Rainbows or Hurricanes? Maybe, Both...

Rainbows or Hurricanes? Maybe, Both...

“To describe my mother would be to write about a hurricane in its perfect power. Or the climbing, falling colors of a rainbow.” -Maya Angelou

 I sometimes imagine the ways in which my four children might describe me posthumously… or even now, for that matter.  If I get anywhere close to this answer, I would be incredibly satisfied.

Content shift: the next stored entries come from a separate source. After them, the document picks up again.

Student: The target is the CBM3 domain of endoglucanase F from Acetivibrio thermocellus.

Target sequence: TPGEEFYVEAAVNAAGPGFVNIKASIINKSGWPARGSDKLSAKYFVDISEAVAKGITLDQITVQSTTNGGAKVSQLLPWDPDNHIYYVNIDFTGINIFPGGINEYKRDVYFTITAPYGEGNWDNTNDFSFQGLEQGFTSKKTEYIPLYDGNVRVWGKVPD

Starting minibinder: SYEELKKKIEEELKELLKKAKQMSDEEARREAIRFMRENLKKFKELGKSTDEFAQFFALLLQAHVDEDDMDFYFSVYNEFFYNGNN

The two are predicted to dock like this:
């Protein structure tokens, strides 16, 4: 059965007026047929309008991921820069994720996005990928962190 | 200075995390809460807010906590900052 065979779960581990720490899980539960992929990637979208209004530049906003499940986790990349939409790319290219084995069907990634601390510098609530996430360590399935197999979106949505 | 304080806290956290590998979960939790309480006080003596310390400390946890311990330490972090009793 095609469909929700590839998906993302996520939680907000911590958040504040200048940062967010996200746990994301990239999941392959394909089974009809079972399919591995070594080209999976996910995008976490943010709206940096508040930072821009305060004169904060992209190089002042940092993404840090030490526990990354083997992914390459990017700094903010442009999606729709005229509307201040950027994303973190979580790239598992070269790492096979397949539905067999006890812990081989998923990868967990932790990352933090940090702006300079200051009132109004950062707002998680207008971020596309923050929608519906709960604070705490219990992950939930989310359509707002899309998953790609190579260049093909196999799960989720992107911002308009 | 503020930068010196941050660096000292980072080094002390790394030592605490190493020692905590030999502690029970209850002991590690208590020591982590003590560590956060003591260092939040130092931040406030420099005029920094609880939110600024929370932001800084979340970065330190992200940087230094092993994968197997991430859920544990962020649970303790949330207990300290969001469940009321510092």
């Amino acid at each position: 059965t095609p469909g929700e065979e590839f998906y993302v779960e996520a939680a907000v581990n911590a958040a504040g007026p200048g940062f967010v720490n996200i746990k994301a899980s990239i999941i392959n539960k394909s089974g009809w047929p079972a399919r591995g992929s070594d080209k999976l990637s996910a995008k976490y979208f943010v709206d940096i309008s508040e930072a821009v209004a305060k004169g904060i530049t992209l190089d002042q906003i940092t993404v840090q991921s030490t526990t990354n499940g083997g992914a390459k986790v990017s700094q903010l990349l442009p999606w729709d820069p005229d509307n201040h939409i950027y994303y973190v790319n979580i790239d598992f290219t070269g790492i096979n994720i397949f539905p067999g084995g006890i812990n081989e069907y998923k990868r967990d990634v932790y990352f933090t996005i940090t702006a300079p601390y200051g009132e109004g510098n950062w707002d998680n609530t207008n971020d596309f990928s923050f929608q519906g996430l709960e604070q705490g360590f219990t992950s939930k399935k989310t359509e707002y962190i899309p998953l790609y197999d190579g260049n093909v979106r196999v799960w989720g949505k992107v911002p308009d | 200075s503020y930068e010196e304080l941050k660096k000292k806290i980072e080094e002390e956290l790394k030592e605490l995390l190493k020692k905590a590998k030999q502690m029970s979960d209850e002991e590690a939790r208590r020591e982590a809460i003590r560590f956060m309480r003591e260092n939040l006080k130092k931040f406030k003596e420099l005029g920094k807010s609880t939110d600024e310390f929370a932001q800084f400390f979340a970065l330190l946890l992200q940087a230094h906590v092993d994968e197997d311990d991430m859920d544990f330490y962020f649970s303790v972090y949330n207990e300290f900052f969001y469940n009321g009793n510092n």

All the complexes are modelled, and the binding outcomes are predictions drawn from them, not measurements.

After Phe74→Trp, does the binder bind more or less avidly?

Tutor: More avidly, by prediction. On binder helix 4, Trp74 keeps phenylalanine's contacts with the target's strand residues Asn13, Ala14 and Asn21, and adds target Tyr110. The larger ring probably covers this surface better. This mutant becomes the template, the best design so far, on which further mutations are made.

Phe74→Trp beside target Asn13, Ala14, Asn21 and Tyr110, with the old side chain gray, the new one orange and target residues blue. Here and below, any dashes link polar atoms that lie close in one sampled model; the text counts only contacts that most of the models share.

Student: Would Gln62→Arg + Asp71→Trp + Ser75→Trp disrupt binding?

 It all happened in less than one minute.  Matt and I were gazing upon our newly birthed oldest daughter, as she slept in her bassinette in the hospital nursery.  “Wait.” I said, my heartrate rising.  “Is that a formula bottle on her cart?!”  The raging red overtook my face. “She is not supposed to have any formula!” I raged to Matt… “I’m going to have to go tell the nurse! They better NOT have given her any formula”, I said with smoke bellowing out of my ears…  I marched my blazing self over to the nurse… who kindly pointed out that I was not looking at the correct baby.  Brooke was a few bassinettes over; sleeping soundly; no formula bottle on her cart.  I had been a mother less than 24 hours, and already I felt this surge of emotions more powerful than anything I had previously witnessed.  The red slowly faded back to natural, and my rapid-fire heartbeat finally returned to normal.* 

 Let’s go back to Maya Angelou’s quote, and dissect it a bit.

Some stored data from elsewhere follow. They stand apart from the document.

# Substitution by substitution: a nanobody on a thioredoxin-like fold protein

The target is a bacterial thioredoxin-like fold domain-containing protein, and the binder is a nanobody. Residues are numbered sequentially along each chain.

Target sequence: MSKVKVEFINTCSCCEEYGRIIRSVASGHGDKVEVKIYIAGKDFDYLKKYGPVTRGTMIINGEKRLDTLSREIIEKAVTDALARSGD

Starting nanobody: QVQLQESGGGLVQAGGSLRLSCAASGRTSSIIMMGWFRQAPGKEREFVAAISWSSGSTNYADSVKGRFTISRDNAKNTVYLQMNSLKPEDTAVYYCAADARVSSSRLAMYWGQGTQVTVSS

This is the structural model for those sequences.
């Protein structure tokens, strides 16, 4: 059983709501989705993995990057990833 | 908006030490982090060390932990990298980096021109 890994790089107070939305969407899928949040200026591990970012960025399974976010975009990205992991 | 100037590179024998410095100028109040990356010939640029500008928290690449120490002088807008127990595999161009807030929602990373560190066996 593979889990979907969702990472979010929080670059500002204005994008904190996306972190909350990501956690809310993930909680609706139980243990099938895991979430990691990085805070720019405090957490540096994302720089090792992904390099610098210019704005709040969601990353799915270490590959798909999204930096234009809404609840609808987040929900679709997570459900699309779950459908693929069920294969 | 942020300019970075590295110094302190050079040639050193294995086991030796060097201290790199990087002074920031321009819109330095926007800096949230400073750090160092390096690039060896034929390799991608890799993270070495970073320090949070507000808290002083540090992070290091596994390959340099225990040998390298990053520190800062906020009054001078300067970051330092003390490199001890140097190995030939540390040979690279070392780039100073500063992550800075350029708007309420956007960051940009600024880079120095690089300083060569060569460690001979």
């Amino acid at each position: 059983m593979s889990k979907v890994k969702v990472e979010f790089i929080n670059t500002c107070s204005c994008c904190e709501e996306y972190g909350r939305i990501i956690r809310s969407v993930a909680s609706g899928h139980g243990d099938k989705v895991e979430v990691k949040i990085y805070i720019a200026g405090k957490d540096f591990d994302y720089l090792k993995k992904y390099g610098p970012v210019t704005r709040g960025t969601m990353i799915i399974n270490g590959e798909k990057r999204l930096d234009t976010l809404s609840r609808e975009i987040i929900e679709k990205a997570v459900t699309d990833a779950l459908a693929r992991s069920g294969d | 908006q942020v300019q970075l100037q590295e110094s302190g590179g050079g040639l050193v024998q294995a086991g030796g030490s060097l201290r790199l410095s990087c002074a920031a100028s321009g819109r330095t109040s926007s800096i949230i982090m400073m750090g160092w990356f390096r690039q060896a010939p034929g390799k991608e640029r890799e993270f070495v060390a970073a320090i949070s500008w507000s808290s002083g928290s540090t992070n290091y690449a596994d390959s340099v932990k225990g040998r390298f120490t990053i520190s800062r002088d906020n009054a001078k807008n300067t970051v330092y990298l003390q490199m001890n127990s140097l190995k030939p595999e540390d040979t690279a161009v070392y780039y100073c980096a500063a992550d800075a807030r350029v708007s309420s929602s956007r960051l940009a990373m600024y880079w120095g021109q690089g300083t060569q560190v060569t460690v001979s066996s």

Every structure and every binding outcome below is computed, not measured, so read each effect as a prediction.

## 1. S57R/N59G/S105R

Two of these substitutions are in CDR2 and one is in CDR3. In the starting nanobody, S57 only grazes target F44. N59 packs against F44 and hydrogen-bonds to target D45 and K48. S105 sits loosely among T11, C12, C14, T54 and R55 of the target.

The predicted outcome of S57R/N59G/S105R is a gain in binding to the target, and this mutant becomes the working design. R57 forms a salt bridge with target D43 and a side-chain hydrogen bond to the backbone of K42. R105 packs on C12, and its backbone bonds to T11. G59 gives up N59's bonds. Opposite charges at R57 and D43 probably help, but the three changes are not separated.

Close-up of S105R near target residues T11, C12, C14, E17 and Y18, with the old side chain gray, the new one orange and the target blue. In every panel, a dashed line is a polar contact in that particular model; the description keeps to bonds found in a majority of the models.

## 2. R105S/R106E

 “…a hurricane in its perfect power…”

 This draws to mind, for me, an image of strength and determination.  Are hurricanes determined?  I bet anything along its path would say so. Was I determined that my baby would NOT have formula? Indeed.  If those raging emotions weren’t the fury of a hurricane, I don’t know what is.  (Even if it was… completely my error.)  A mother can, most definitely, be an embodied hurricane.  Not only in anger, also in intentionality, love, anxiety, disappointment, excitement, pride or worry.  Also, lest we forget the word “perfect” in the quote, I want to suggest that this word might be a nod to a “mother’s intuition”.  I am a believer in gut-feelings. They tell us something. Perhaps that mother’s intuition is the eye of the hurricane—the driving force.

 “…the climbing, falling colors of a rainbow.”

 This next illustration of Angelou’s mother is of the dynamic, colorful nature of a rainbow.  This feels more tender. More gentle. Offering grace, where needed. I, myself, am a rainbow-seeker.  If the conditions outside seem that they might be conducive to producing a rainbow, I put my kids on “rainbow watch”, to help me survey the sky as I drive.  My phone is full of pictures of rainbows.  Double rainbows. Vibrant rainbows. Nearly-vanished rainbows. Each one unique.  Each rainbow having its own tone and quality.  I also can’t leave out the movement within this illustration. The rise and fall. Of our emotions? Our thoughts? Our actions? Possibly.

 What if the climb and fall of the rainbow is this journey of motherhood? Coupled with the fierce tenacity of a hurricane.  That contrast feels good to me. I think that sums it up pretty well. It encompasses the ebb and flow of life. Not all days are hurricanes. Not all days are rainbows. But all days in this motherhood journey are somewhere within that range.

 What do you think of Maya Angelou’s description of her mother?  The hurricane/rainbow illustration?

 

*(Let’s save the “breast is best” conversation for another time.  I have breastfed, exclusively pumped, supplemented with formula, and used solely formula. Each was the best decision for that particular child and myself, at that particular time in my life.  I’m sure you made the best decision for your situation as well.)